** Exercise goal **
Which lines of the records contain the word "predictions"? Show each of them.

(Recorded data)
--

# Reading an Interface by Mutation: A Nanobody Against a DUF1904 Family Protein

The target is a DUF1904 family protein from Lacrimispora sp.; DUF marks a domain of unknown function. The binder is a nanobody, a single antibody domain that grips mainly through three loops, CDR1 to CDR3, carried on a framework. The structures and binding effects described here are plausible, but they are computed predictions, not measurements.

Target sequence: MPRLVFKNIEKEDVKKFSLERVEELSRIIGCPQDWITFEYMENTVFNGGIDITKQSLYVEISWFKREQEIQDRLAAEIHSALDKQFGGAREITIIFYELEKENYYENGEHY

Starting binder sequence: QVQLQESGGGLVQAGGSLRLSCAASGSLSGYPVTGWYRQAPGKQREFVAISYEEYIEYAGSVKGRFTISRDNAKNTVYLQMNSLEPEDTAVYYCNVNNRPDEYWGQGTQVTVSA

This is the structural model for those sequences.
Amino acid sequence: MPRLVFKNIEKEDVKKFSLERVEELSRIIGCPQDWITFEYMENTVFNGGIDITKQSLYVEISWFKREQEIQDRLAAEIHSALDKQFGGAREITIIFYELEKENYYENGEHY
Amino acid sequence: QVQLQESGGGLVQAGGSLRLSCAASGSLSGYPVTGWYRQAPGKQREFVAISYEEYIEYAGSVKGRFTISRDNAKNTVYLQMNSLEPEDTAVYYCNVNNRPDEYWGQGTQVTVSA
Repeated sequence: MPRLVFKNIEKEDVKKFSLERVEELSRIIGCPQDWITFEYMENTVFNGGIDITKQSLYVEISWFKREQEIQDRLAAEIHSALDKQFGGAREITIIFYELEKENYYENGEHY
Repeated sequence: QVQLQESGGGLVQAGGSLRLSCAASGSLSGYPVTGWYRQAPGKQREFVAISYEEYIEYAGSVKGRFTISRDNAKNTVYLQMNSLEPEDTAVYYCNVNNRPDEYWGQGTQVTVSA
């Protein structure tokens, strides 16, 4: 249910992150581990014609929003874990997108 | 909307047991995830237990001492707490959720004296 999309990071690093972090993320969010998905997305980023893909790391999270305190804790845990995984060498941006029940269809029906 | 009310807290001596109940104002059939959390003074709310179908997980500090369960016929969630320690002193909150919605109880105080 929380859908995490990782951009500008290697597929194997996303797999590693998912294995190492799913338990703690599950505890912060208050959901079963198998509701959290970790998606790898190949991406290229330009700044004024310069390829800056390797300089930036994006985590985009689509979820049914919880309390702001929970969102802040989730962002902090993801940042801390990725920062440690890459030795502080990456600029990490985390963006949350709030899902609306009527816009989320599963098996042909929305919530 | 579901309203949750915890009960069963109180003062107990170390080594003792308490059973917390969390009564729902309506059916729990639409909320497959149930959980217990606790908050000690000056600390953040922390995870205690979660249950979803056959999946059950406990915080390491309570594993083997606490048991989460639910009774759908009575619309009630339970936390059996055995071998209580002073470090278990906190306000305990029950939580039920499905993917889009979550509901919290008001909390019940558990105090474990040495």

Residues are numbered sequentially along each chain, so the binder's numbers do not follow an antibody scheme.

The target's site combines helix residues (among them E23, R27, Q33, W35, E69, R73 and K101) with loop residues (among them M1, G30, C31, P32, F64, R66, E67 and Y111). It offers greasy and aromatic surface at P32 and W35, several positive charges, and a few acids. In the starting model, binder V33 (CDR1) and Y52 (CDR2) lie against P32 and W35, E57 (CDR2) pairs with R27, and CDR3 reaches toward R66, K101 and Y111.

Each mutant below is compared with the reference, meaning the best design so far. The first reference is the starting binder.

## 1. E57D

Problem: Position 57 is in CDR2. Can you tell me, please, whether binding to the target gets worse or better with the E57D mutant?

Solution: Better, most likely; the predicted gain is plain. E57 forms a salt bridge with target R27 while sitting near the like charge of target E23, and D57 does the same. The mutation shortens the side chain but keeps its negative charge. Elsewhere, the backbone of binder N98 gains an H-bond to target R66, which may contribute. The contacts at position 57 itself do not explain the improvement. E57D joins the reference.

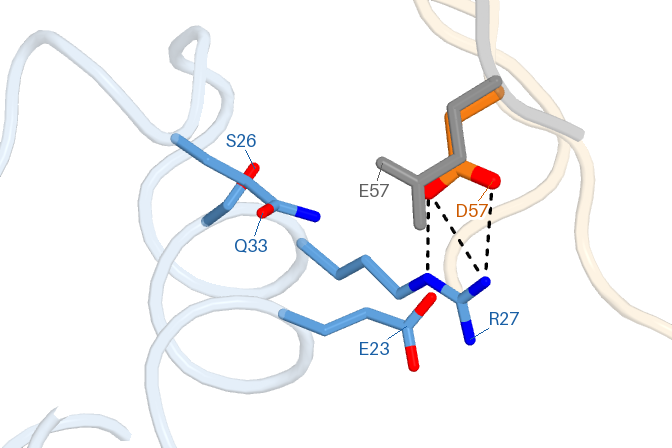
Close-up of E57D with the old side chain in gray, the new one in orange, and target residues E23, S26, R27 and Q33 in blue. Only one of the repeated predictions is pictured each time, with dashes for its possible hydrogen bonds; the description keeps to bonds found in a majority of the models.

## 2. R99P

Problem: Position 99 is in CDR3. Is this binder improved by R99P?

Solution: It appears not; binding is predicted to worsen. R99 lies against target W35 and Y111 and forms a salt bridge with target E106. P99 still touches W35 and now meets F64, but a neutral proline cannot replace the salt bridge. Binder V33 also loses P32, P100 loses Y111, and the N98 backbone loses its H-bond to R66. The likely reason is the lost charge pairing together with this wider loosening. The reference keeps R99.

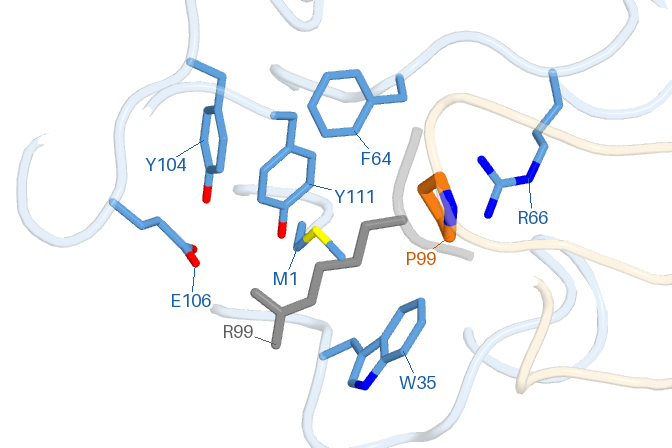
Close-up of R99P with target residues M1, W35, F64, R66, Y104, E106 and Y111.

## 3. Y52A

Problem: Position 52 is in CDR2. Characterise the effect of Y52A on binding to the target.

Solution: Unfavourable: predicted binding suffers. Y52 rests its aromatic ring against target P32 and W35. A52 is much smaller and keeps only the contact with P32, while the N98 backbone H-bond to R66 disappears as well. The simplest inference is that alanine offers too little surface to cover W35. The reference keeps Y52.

--

** Answer to the exercise **
The target is a DUF1904 family protein from Lacrimispora sp.; DUF marks a domain of unknown function. The binder is a nanobody, a single antibody domain that grips mainly through three loops, CDR1 to CDR3, carried on a framework. The structures and binding effects described here are plausible, but they are computed predictions, not measurements.
Close-up of E57D with the old side chain in gray, the new one in orange, and target residues E23, S26, R27 and Q33 in blue. Only one of the repeated predictions is pictured each time, with dashes for its possible hydrogen bonds; the description keeps to bonds found in a majority of the models.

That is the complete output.